EXERCISE GOAL:
Copy out each line of the data holding "decreases".

DATA TO PROCESS:
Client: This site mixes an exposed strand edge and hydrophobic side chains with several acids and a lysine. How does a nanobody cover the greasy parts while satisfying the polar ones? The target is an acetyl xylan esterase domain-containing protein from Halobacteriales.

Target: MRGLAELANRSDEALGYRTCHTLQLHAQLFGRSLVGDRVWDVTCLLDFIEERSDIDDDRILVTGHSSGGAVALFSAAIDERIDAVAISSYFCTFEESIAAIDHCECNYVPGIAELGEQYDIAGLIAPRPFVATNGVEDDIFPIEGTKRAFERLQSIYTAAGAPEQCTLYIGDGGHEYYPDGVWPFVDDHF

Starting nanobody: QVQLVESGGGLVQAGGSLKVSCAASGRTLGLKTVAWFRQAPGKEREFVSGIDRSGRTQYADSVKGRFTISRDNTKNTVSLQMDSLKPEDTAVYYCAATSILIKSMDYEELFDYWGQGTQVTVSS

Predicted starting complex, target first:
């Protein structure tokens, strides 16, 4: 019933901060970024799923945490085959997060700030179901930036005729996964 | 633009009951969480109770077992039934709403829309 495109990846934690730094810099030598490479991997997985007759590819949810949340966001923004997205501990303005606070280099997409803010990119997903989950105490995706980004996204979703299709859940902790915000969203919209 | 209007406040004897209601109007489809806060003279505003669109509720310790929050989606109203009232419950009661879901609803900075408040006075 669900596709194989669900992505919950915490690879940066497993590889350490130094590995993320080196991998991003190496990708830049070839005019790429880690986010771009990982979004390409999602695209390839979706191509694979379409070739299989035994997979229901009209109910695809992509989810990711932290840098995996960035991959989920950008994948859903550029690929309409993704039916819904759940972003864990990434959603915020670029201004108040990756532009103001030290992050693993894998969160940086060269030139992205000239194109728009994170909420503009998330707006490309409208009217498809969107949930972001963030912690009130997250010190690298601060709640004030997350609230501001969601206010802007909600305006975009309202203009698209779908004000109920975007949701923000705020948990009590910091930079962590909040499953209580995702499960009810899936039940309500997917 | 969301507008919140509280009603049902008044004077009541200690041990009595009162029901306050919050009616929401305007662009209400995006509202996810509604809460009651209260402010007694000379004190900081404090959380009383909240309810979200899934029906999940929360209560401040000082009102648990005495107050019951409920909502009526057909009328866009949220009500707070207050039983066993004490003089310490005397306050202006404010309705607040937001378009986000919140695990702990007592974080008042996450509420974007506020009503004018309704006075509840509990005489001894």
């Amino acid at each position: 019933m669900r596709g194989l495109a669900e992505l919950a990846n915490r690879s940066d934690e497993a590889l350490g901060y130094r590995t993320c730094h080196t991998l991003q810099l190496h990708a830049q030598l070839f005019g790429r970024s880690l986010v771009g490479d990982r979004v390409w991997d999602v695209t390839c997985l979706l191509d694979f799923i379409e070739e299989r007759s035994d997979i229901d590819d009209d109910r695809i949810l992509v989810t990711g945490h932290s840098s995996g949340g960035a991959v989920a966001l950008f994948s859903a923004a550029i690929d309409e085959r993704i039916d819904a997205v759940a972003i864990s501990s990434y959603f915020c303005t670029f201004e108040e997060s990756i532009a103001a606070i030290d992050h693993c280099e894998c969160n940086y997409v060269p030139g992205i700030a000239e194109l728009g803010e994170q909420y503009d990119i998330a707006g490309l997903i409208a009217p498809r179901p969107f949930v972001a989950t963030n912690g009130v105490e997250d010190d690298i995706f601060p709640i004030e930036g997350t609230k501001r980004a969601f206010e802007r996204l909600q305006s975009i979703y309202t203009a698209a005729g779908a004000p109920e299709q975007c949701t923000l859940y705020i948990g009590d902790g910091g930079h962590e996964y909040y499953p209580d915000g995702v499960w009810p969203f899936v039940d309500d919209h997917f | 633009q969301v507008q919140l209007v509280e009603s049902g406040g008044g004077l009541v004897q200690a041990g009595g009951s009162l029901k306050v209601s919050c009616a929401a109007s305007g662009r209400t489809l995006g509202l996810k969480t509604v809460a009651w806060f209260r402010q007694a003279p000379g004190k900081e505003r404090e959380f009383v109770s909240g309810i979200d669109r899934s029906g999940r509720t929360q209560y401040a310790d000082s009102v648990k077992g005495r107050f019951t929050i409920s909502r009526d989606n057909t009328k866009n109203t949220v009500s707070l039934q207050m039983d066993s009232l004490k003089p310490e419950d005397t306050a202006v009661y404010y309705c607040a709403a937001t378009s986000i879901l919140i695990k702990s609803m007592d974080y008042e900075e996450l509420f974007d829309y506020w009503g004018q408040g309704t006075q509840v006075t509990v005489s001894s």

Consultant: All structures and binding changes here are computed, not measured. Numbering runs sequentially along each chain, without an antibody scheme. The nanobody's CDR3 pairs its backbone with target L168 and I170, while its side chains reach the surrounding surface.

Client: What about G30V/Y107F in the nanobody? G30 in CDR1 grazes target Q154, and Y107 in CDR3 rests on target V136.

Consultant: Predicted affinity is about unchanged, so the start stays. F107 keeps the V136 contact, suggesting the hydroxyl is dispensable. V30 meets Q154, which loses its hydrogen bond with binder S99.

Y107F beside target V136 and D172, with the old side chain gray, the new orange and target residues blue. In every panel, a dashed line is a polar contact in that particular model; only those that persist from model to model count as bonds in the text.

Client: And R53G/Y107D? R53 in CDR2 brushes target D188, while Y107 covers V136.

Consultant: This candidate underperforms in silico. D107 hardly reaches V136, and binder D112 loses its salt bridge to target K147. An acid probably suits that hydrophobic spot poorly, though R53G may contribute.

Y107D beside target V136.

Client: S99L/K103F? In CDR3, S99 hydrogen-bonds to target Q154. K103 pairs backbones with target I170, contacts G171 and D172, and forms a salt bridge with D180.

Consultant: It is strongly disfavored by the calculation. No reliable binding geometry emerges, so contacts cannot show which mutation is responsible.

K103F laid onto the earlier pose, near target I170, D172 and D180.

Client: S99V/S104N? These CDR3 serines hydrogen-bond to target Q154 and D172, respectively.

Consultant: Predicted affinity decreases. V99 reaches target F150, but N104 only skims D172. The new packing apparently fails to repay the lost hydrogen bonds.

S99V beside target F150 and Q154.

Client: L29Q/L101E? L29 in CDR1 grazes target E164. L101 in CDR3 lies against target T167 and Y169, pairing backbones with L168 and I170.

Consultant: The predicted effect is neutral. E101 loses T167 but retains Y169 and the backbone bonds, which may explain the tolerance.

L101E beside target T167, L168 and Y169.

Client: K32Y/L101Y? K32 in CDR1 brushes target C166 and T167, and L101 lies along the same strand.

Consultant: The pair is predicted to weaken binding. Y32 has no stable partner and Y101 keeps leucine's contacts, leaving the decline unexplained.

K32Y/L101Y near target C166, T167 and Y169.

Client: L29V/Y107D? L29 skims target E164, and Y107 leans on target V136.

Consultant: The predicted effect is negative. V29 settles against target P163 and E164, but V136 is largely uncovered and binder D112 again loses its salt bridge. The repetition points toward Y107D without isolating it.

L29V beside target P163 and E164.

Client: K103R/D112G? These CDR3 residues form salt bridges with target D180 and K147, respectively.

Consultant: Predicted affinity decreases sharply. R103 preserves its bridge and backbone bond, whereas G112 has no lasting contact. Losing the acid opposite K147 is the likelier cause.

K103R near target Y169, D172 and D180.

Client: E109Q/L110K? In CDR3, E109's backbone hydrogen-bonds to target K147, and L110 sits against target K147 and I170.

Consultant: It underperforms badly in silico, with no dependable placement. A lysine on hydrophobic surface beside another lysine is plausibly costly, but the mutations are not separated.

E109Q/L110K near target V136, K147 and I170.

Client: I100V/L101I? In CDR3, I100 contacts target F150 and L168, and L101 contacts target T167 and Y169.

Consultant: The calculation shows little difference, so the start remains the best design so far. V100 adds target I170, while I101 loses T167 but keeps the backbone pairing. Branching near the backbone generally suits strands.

EXERCISE SOLUTION:
Consultant: Predicted affinity decreases. V99 reaches target F150, but N104 only skims D172. The new packing apparently fails to repay the lost hydrogen bonds.
Consultant: Predicted affinity decreases sharply. R103 preserves its bridge and backbone bond, whereas G112 has no lasting contact. Losing the acid opposite K147 is the likelier cause.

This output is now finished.